Economic enterprises in Beit El include a tefillin factory, a winery, metalworks, carpentry shops and a bakery.

==Education and culture==
In August 2022, Israeli singer Aviv Geffen held a concert in Beit El. Jacob's Rock, a site associated with the biblical account of Jacob's dream, features a tan slab of rock, an ancient oak tree, a burial cave and a crumbling stone building, formerly an Islamic prayer house and Christian chapel.

== Voting Patterns ==
In the 2022 election, 96 percent of voters in Beit El voted for the parties of the right-wing coalition led by Benjamin Netanyahu, while 1 percent voted for the parties of the center-left coalition led by Yair Lapid. 83 percent of voters voted for the Religious Zionist Party-Otzma Yehudit list. The Arab parties did not receive any votes.

==Notable residents==
- Emuna Elon (born 1955), Israeli author, journalist, and women's rights activist
- Binyamin Elon (1954–2017), Israeli Orthodox rabbi and politician
- Ya'akov Katz (born 1951), politician
- Dov Kalmanovich (born 1956), Israeli activist and first Israeli terror victim of the First Intifada
- Shlomo Aviner (born 1943), Israeli Orthodox rabbi and spiritual leader of the Religious Zionist movement
- Yehuda HaKohen - Leader in the VISION Movement

==Legal status ==
Israeli settlements are regarded as illegal under international law according to Fourth Geneva Convention (article 49), which prohibits an occupying power transferring citizens from its own territory to occupied territory.

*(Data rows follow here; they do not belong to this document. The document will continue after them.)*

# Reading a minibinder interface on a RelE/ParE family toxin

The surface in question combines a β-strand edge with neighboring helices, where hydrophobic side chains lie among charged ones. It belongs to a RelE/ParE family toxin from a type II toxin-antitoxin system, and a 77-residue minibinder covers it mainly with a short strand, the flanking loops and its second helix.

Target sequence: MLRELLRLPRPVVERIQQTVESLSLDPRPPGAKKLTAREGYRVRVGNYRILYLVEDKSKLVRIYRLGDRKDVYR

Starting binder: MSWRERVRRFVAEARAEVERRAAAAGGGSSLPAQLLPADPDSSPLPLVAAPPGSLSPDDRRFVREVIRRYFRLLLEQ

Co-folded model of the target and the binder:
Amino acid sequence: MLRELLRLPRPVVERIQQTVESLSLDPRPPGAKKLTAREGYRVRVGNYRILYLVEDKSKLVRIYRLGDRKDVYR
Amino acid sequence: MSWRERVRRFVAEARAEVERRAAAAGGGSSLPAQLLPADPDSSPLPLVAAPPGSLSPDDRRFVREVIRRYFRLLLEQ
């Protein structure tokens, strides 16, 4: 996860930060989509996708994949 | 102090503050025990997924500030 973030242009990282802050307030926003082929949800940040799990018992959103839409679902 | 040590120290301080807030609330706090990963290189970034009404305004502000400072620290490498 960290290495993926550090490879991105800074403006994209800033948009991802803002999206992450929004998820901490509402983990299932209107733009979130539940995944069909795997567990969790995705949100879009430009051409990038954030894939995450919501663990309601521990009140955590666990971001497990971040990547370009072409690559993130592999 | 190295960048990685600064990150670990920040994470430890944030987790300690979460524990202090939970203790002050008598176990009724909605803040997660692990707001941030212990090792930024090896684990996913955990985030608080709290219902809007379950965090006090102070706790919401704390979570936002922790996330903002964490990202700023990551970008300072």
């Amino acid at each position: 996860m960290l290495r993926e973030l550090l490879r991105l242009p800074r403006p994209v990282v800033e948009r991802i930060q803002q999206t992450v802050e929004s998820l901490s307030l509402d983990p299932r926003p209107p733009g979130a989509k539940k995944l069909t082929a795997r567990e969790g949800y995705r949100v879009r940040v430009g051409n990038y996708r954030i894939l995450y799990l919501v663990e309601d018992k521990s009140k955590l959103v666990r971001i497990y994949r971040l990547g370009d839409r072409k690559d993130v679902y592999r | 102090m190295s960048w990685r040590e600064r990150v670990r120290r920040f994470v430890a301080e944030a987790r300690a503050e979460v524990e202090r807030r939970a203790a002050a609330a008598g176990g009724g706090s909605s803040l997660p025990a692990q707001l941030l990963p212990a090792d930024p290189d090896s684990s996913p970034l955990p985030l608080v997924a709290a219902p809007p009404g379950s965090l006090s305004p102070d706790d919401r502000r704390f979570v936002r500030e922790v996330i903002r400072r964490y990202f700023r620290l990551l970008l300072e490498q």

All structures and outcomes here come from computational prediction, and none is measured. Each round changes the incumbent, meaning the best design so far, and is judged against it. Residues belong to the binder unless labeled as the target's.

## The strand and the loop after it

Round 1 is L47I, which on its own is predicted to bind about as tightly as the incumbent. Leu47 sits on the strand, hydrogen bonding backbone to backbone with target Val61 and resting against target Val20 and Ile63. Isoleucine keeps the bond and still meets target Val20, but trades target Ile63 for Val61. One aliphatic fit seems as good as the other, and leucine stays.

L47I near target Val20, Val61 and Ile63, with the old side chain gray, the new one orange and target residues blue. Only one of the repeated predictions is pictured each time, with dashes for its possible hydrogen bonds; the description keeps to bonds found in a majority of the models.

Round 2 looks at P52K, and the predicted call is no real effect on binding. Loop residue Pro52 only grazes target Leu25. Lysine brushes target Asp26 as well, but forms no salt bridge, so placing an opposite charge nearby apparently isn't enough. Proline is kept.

Israel disputes that the Fourth Geneva Convention applies to the Palestinian territories as they had not been legally held by a sovereign prior to Israel taking control of them. This view has been rejected by the International Court of Justice and the International Committee of the Red Cross. In November 2019, the Trump Administration reversed long-standing U.S. policy and determined that settlements such as Beit El do not violate international law.